Initially treated for a urinary tract infection, further evaluation revealed acute pyelonephritis caused by ureteric compression. What makes this case significant is that even a simple per abdomen examination revealed a large abdominal mass.
A basic gynecological check-up was enough to raise suspicion. This highlights how routine examinations can detect major problems before they turn life-threatening.
An ultrasound (USG) was then performed for confirmation. Imaging showed a massively enlarged fibroid uterus, nearly the size of a 24-week pregnancy. The dominant subserosal fibroid measured about 14 cm in diameter. It had displaced bowel loops and was compressing an ureter. This pressure caused urinary stasis, leading to infection and putting the kidney at risk of long-term damage. The final surgical specimen weighed 2.8 kilograms, marking an unusually large fibroid uterus in a postmenopausal woman.

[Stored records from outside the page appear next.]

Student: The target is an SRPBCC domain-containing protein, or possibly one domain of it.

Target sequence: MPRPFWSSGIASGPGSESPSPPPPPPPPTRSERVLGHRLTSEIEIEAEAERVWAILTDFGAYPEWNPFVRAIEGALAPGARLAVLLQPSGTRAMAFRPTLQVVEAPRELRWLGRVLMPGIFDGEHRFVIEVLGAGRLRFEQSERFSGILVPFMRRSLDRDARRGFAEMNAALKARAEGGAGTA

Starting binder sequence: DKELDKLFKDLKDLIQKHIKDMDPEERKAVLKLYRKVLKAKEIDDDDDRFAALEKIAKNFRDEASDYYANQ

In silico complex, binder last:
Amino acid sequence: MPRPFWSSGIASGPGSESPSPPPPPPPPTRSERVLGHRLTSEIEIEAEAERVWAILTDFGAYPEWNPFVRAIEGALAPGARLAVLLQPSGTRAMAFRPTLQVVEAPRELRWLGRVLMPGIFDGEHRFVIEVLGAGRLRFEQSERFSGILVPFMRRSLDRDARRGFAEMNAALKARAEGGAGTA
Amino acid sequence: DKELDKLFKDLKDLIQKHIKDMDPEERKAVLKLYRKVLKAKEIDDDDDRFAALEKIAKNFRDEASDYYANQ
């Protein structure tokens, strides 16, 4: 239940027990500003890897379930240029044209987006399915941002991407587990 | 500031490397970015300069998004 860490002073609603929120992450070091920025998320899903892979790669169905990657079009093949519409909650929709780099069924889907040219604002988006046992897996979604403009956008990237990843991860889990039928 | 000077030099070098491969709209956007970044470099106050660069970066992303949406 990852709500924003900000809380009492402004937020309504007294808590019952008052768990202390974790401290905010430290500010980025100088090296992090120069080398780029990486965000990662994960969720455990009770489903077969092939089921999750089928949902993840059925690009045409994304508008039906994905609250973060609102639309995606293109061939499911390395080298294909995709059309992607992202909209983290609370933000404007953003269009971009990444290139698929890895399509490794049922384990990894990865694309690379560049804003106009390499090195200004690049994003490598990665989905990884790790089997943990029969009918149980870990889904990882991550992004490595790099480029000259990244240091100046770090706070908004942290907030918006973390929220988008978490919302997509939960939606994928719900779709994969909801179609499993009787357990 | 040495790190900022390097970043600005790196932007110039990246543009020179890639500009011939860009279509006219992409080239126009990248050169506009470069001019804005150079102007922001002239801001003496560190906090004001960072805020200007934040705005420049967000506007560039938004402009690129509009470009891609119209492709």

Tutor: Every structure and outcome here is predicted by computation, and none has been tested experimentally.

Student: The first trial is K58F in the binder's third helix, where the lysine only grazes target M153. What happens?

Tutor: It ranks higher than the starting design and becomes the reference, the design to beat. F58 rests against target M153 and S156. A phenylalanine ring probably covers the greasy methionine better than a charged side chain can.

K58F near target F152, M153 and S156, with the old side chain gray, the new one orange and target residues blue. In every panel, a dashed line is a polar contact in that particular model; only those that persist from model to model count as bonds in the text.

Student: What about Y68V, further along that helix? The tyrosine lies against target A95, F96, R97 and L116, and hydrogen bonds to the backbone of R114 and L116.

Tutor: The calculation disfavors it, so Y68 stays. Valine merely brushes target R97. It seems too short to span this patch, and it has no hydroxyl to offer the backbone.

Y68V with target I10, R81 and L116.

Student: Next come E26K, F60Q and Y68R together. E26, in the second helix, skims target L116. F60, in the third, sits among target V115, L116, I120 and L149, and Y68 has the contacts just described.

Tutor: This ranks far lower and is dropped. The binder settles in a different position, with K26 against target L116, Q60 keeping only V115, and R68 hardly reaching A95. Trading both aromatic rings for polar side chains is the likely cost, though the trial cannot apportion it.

The patient later shared that she had noticed gradual abdominal enlargement over time. She assumed it was normal weight gain with age. Without alarming symptoms, she delayed seeking medical attention, allowing the fibroid to grow silently. The case was led by Dr. Hemakshi Mehta, Consultant Obstetrician and Gynaecologist at Apex Superspeciality Hospital in Borivali with both clinical precision and compassionate care. Dr. Hemakshi Mehta emphasized that the timing of surgery posed a clinical dilemma. Operating during an active kidney infection carried significant risk, including worsening sepsis and complications under anesthesia. At the same time, delaying surgery meant ongoing pressure on the ureters and continued threat to kidney function.

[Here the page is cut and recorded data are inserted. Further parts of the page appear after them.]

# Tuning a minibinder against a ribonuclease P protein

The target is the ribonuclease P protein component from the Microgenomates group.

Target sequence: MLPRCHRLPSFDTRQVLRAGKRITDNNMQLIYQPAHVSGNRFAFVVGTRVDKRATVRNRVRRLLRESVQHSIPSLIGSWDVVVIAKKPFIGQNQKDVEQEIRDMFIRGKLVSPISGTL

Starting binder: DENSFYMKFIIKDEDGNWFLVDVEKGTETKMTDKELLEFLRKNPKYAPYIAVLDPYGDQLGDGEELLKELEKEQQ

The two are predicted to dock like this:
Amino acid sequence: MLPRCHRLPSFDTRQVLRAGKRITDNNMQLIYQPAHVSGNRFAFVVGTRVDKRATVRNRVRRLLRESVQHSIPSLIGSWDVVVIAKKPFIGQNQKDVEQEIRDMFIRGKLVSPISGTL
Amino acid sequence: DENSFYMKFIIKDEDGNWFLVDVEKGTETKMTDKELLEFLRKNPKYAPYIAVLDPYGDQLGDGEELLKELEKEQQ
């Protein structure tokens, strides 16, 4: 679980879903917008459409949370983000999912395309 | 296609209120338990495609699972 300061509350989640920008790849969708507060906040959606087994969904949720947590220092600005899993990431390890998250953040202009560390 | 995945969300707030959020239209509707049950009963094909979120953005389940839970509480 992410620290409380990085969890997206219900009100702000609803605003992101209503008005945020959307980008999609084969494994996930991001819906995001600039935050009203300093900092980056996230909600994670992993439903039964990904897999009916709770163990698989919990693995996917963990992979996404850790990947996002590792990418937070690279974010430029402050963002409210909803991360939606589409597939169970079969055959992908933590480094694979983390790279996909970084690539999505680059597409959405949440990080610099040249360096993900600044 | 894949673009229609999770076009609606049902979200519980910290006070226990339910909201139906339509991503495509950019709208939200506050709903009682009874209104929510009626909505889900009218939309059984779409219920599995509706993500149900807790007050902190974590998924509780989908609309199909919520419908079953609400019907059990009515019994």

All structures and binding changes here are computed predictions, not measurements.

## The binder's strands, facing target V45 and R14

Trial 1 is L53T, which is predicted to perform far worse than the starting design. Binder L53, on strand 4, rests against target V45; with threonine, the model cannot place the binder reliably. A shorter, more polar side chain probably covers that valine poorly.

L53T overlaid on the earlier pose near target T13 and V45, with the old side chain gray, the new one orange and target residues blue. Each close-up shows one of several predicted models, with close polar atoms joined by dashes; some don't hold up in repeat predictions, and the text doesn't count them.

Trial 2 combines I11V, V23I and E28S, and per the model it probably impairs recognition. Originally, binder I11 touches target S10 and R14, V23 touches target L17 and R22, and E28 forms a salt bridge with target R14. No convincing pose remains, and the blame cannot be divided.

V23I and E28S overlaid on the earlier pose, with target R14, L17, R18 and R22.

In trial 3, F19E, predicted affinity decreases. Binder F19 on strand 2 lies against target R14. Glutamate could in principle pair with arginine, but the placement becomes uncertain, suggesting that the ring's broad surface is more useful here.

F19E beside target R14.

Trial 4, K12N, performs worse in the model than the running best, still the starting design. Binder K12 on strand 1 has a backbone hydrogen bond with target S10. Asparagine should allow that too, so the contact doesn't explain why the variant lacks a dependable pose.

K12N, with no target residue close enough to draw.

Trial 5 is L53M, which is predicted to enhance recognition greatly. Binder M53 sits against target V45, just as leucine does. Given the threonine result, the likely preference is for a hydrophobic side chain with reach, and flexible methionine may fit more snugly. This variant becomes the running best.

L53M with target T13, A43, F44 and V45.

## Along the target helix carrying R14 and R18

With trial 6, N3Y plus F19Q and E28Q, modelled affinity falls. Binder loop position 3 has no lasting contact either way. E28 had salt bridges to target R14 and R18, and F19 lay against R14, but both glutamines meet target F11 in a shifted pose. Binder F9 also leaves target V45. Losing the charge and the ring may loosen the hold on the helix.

To balance these risks, Dr. Hemakshi Mehta and the team at Apex Superspeciality Hospital adopted a carefully staged plan. The patient was first stabilized with intensive intravenous antibiotics. A Nephrologist was involved to monitor kidney function & manage infection markers. Anesthesiologists evaluated operative readiness. This multidisciplinary approach ensured that every risk factor was addressed before proceeding. After approximately one month of optimized medical management and complete resolution of infection, the surgical team at Apex Superspeciality Hospital proceeded with a total laparoscopic hysterectomy with bilateral salpingo-oophorectomy.
Removing a 2.8 kg fibroid uterus through a minimally invasive approach required advanced laparoscopic expertise, detailed preoperative planning, and strong coordination between gynecology, anesthesia, and nephrology teams. The surgery was completed safely, and the patient had a smooth postoperative recovery with preserved kidney function.
A Message for Postmenopausal Women from Dr. Hemakshi Mehta and the team at Apex Superspeciality Hospital, Borivali.
Dr. Hemakshi Mehta emphasizes that postmenopausal women should not ignore abdominal distension, urinary changes, or vague systemic symptoms. “Fibroids may grow silently, even after menopause. Regular gynecological evaluations are essential. Early detection allows safer intervention and prevents avoidable complications,” she said.